The big developments in AI will have to do with language.

The 2010 s produced breakthroughs in vision-enabled technologies, from precise image searches on the web to computer vision systems for medical image analysis or for discovering malfunctioning parts in production and assembly, as we explained thoroughly in our book and research GPT3, established by OpenAI, indicates that the 2020 s will have to do with major advances in language-based AI tasks. Previous language processing designs used hand-coded rules (for syntax and parsing), analytical techniques, and, increasingly over the last years, synthetic neural networks, to carry out language processing. Synthetic neural networks can learn from raw data, requiring far less routine information labeling or feature engineering. GPTs (generative pre-trained transformers) go much deeper, relying on a transformer– an attention mechanism that finds out contextual relationships between words in a text. Scientists who were admitted to GPT-3 by means of a personal beta were able to induce it to produce short stories, songs, news release, technical manuals, text in the design of specific authors, guitar tabs, and even computer code.

GPT-3 is far from perfect. Its numerous flaws include sometimes producing nonsense or biased responses, incorrectly answering trivial questions, and generating plausible but false content.

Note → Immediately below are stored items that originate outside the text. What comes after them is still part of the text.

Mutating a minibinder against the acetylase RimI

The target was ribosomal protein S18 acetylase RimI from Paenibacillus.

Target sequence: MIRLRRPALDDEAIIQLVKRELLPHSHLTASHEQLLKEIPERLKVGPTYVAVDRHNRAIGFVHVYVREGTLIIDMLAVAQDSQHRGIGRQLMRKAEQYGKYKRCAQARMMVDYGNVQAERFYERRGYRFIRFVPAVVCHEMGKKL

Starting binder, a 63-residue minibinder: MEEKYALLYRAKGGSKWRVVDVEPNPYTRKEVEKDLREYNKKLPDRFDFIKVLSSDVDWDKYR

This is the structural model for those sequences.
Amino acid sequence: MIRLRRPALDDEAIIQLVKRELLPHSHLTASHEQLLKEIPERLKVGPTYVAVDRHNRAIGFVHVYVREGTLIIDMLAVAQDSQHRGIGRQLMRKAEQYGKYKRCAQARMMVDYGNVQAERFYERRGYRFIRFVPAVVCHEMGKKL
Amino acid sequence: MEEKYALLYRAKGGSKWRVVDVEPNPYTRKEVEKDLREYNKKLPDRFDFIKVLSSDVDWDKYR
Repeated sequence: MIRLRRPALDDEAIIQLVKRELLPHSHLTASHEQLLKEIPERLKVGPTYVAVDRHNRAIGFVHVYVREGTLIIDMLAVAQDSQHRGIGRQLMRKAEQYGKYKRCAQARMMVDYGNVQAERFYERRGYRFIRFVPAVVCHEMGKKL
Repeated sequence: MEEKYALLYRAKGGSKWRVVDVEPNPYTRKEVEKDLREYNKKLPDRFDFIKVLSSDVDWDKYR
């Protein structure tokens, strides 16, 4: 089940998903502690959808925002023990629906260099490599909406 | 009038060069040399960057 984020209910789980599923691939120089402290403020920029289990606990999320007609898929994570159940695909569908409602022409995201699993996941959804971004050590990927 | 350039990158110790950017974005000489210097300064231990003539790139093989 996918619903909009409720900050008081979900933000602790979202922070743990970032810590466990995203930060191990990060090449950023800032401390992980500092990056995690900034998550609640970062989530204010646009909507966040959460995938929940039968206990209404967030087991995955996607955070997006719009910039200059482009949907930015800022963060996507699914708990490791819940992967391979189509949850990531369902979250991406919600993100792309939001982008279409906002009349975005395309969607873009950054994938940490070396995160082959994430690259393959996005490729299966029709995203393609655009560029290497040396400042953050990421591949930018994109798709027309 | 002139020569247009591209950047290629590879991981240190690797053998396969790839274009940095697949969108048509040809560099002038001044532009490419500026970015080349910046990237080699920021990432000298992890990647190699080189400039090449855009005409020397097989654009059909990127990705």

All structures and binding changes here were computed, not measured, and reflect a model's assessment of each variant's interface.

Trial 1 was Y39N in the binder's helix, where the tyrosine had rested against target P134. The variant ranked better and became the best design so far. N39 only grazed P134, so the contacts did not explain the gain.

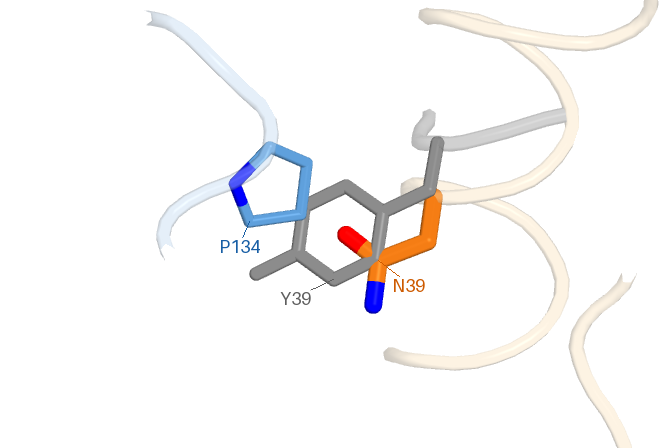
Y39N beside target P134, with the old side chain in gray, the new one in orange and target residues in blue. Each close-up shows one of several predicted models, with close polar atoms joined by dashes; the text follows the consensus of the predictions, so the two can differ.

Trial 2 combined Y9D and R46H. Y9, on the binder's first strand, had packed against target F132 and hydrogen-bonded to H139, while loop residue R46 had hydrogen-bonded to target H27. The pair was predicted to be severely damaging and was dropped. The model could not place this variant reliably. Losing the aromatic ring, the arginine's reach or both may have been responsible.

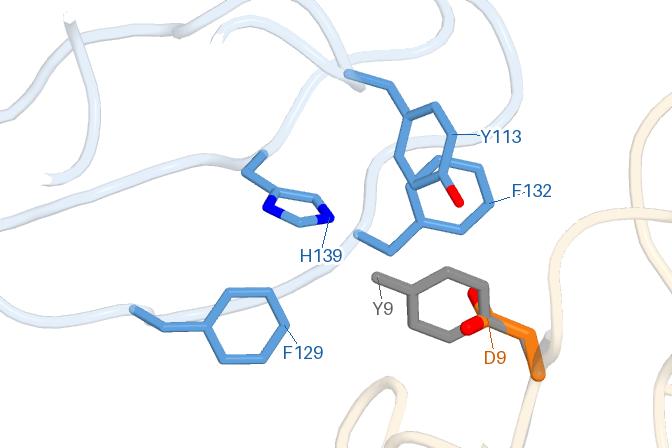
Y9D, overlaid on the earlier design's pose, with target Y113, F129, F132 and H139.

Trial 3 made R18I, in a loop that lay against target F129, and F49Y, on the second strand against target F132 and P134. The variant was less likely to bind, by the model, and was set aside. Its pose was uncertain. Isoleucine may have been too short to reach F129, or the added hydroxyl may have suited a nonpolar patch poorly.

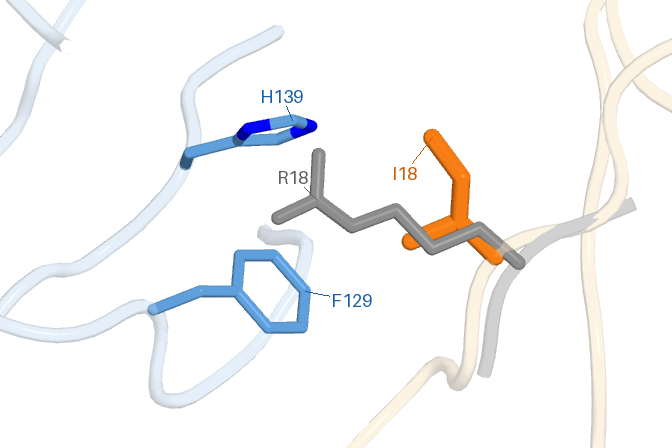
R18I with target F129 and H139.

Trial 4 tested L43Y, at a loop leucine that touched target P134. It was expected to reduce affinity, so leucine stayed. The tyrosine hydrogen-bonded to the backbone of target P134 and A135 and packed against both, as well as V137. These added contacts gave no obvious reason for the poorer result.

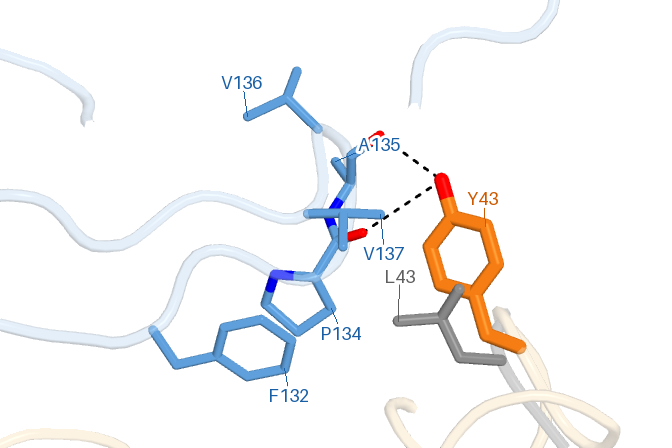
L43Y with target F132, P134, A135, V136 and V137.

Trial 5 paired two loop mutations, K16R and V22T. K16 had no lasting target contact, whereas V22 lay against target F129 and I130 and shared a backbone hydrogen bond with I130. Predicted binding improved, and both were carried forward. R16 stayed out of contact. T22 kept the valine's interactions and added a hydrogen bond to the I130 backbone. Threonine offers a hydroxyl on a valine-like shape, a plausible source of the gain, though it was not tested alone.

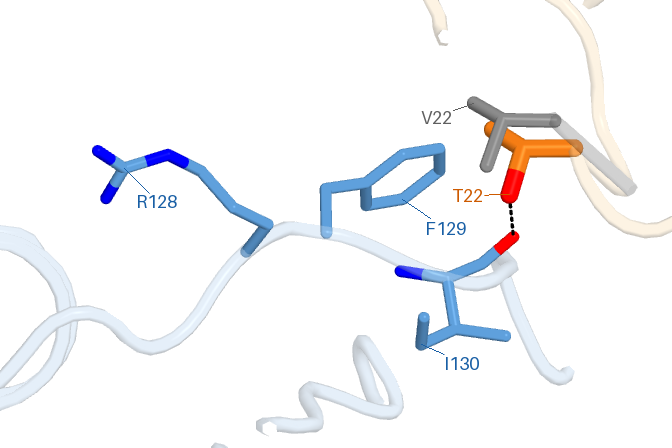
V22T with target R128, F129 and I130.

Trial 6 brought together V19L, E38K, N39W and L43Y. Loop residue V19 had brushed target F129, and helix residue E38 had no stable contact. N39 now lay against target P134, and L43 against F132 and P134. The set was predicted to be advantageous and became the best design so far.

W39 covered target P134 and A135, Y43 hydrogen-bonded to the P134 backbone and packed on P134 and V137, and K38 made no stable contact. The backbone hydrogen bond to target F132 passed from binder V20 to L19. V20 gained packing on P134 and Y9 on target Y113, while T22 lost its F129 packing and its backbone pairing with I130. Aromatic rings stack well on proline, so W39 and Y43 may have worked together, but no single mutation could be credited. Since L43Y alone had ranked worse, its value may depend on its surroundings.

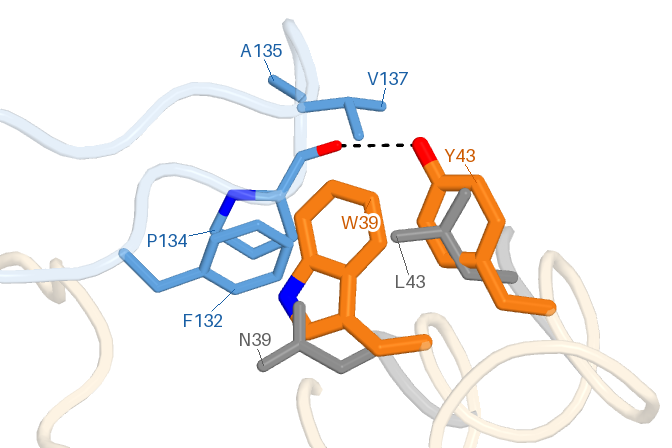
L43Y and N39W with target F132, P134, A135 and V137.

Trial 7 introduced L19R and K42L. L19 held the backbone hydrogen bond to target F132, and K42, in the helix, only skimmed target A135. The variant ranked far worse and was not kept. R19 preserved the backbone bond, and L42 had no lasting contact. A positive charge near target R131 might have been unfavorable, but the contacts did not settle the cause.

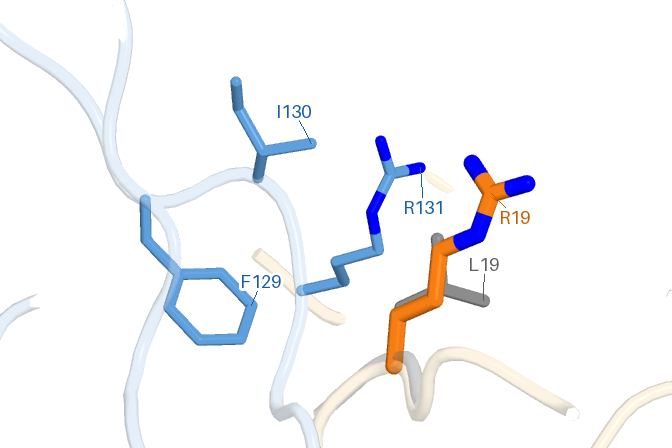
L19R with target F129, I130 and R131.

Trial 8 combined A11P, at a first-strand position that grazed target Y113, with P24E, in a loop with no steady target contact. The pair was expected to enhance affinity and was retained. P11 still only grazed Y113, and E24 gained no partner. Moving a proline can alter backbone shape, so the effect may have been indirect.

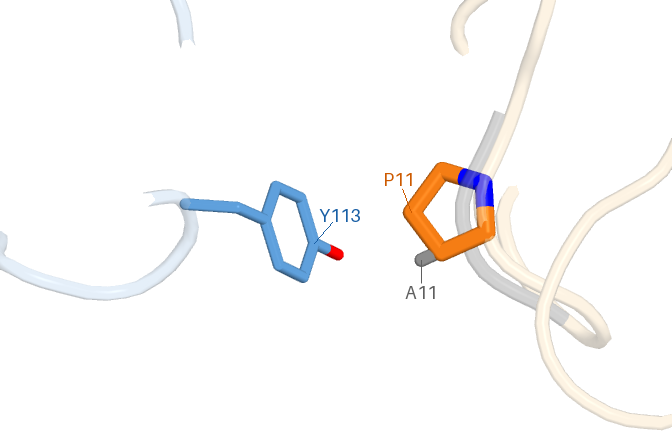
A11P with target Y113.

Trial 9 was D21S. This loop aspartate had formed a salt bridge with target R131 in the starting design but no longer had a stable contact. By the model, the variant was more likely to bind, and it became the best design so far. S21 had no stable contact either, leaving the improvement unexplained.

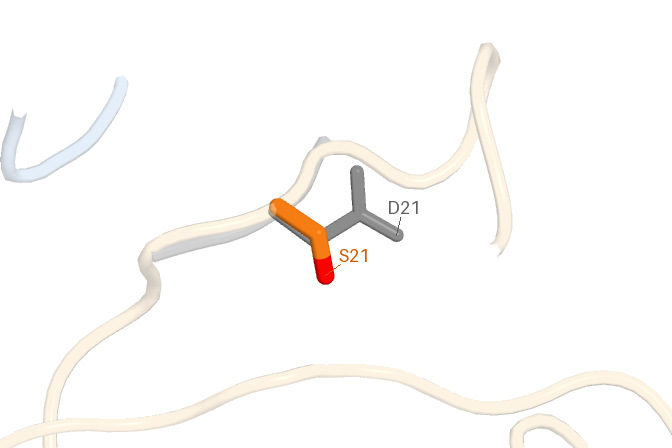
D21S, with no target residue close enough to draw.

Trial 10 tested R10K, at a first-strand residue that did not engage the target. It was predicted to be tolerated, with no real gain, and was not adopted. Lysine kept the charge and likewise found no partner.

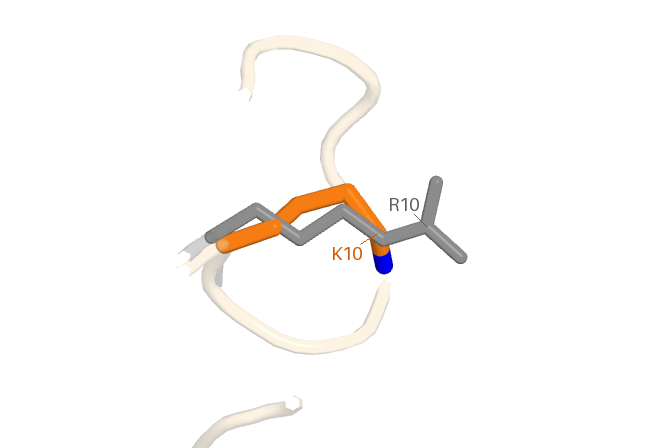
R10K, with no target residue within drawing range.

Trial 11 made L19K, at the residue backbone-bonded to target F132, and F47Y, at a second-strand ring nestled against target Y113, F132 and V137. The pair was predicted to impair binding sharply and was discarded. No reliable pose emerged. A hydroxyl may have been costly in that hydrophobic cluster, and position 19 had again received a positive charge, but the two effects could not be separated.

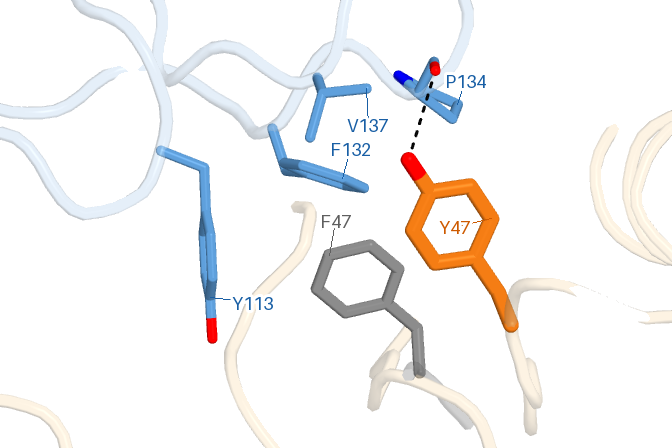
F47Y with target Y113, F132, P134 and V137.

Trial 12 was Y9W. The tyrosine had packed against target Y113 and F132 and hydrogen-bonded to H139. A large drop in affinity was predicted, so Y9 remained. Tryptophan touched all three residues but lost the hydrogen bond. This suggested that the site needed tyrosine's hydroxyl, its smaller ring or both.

Even one of the leaders at OpenAI cautioned against over-hyping GPT-3. All of this suggests that much work remains to be done, but the writing, so to speak, is on the wall: a new stage of AI is upon us.

GPT-3 is only one of many advanced transformers now emerging. Microsoft, Google, Alibaba, and Facebook are all working on their own versions. These tools are trained in the cloud and are accessible only through a cloud application programming interface (API). Companies that want to harness the power of next generation AI will shift their compute workloads from legacy to cloud-AI services like GPT-3.

Next-gen apps will enable innovation across the enterprise.

These cloud-AI services will enable the development of a new class of enterprise apps that are more creative (or “generative” — the “G” in GPT) than anything we’ve seen before. They will make the process of synthesizing words, intentions, and information in language cheaper, which will make many business activities more efficient and stimulate the innovation and growth we see with early adopters.

Our analysis of more than 50 business-relevant proofs of concept (demos) of GPT-3 indicates that tomorrow’s leading-edge business apps will fall into at least three broad creative categories, all linked to language understanding: writing, coding, and discipline-specific reasoning.

GPT-3’s ability to write meaningful text based on a few simple prompts, or even a single sentence, can be uncanny. For instance, one of GPT-3’s private beta testers used it to produce a convincing blog on the subject of bitcoin. Among the demos we analyzed, there were apps for developing new podcasts, generating email and ad campaigns, suggesting how to run board meetings, and intelligently answering questions that would befuddle earlier language systems.

Based on prompts from humans, GPT-3 can also code — writing instructions for computers or systems. It can even convert natural language to programming language. In a natural language (English, Spanish, German, etc.), you describe what you want the code to do — such as develop an internal or customer-facing website. GPT then writes the program.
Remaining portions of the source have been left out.